#### [Task description]
Below are entries; work out how many of their lines include the string "What", and reply with the number only.

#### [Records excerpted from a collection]
....
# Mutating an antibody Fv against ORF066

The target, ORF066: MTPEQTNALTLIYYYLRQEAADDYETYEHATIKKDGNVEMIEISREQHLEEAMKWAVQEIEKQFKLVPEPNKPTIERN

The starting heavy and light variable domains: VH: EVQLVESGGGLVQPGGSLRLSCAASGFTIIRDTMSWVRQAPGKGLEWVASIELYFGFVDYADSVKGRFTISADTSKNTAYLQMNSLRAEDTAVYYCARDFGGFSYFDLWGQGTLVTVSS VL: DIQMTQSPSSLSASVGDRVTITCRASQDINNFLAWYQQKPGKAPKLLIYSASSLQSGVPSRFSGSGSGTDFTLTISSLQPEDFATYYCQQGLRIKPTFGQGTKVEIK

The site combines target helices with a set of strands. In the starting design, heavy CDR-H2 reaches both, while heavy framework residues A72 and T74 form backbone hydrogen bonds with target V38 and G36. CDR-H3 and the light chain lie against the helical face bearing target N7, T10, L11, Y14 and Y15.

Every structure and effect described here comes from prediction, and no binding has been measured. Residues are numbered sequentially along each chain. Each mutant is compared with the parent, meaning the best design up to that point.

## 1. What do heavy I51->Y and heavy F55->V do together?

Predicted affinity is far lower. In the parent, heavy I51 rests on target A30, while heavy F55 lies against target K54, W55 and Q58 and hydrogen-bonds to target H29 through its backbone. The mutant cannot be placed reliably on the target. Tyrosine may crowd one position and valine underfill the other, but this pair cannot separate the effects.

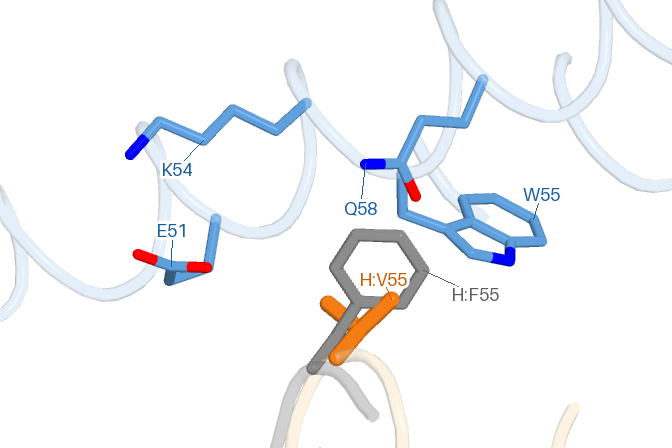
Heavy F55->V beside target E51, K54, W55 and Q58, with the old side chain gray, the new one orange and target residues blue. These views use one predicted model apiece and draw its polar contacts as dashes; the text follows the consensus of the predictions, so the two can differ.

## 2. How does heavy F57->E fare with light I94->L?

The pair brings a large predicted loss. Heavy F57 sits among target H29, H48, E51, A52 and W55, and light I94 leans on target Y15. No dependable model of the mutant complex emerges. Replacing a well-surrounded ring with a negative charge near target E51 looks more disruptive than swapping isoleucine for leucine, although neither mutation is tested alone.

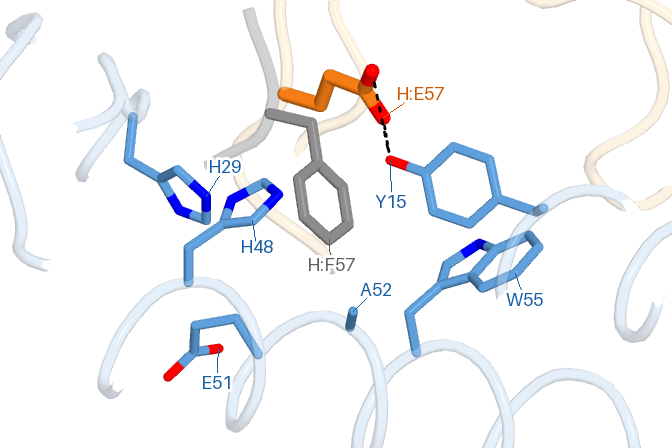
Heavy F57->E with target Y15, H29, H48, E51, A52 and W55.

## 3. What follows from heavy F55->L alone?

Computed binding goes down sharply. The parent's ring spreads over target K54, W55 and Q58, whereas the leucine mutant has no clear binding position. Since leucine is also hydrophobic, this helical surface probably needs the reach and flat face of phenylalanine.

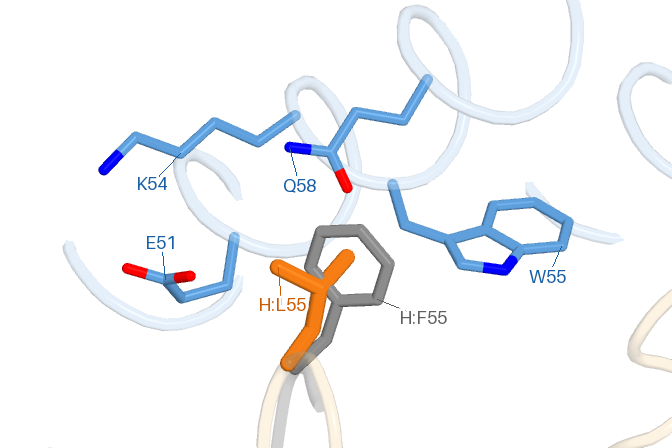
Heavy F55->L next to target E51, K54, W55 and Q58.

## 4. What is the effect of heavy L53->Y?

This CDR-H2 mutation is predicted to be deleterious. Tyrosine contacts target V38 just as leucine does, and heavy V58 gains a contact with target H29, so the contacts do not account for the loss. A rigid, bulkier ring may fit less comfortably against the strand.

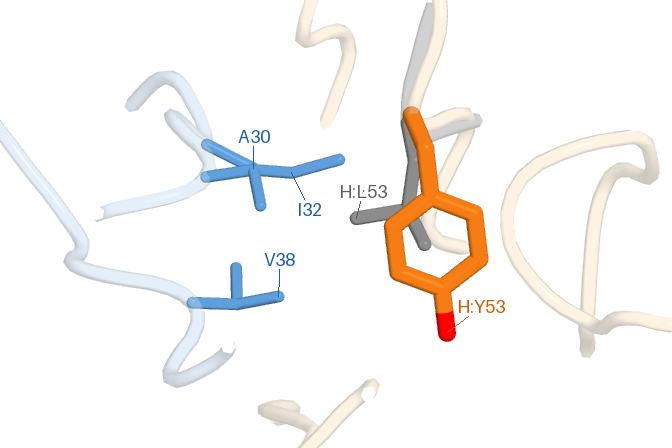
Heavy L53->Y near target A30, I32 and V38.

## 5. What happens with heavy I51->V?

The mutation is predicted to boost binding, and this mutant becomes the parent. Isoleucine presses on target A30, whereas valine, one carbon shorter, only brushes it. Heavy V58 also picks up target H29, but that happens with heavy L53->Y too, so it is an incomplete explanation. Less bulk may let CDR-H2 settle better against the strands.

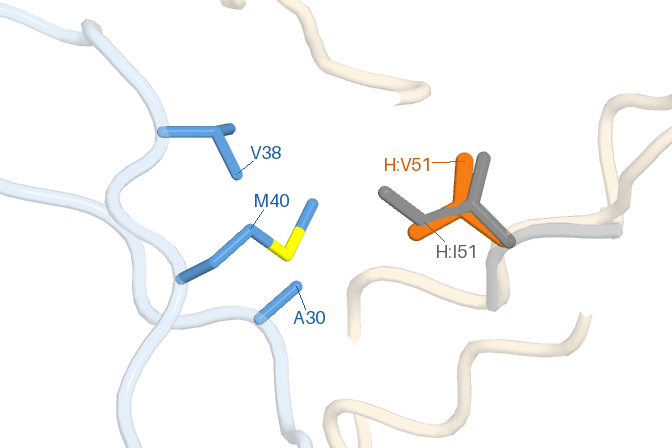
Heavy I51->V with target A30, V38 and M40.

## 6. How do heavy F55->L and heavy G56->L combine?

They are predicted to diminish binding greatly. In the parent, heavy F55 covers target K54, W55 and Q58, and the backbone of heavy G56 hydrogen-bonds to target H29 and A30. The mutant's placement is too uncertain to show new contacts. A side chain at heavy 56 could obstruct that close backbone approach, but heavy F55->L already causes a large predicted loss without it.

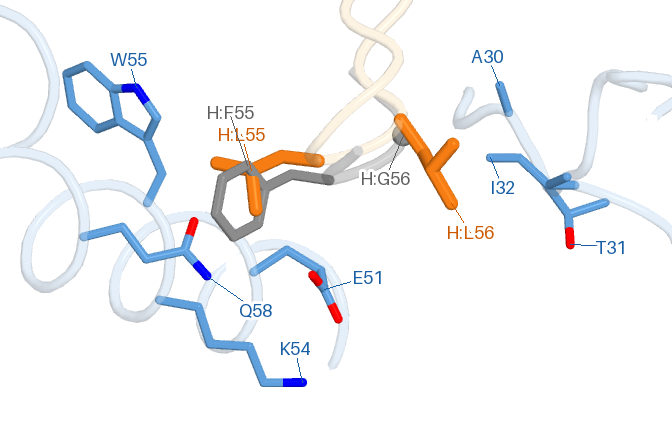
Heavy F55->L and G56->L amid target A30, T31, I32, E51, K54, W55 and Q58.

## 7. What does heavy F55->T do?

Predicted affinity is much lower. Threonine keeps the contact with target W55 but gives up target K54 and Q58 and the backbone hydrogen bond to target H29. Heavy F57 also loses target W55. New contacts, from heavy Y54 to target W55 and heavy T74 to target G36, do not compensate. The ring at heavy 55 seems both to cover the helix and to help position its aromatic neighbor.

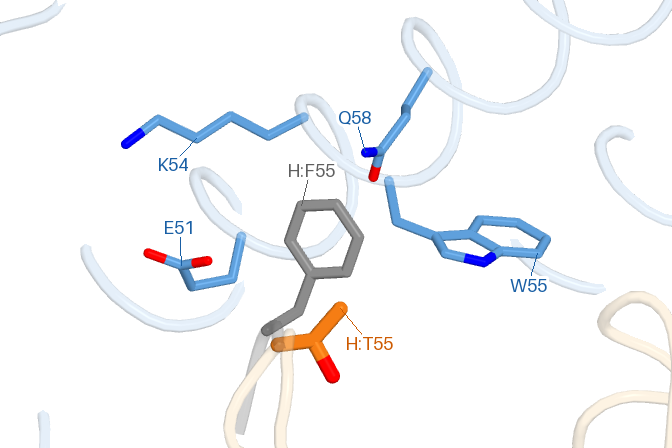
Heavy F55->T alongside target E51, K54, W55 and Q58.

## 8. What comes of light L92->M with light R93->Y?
....
#### [Problem solution]
6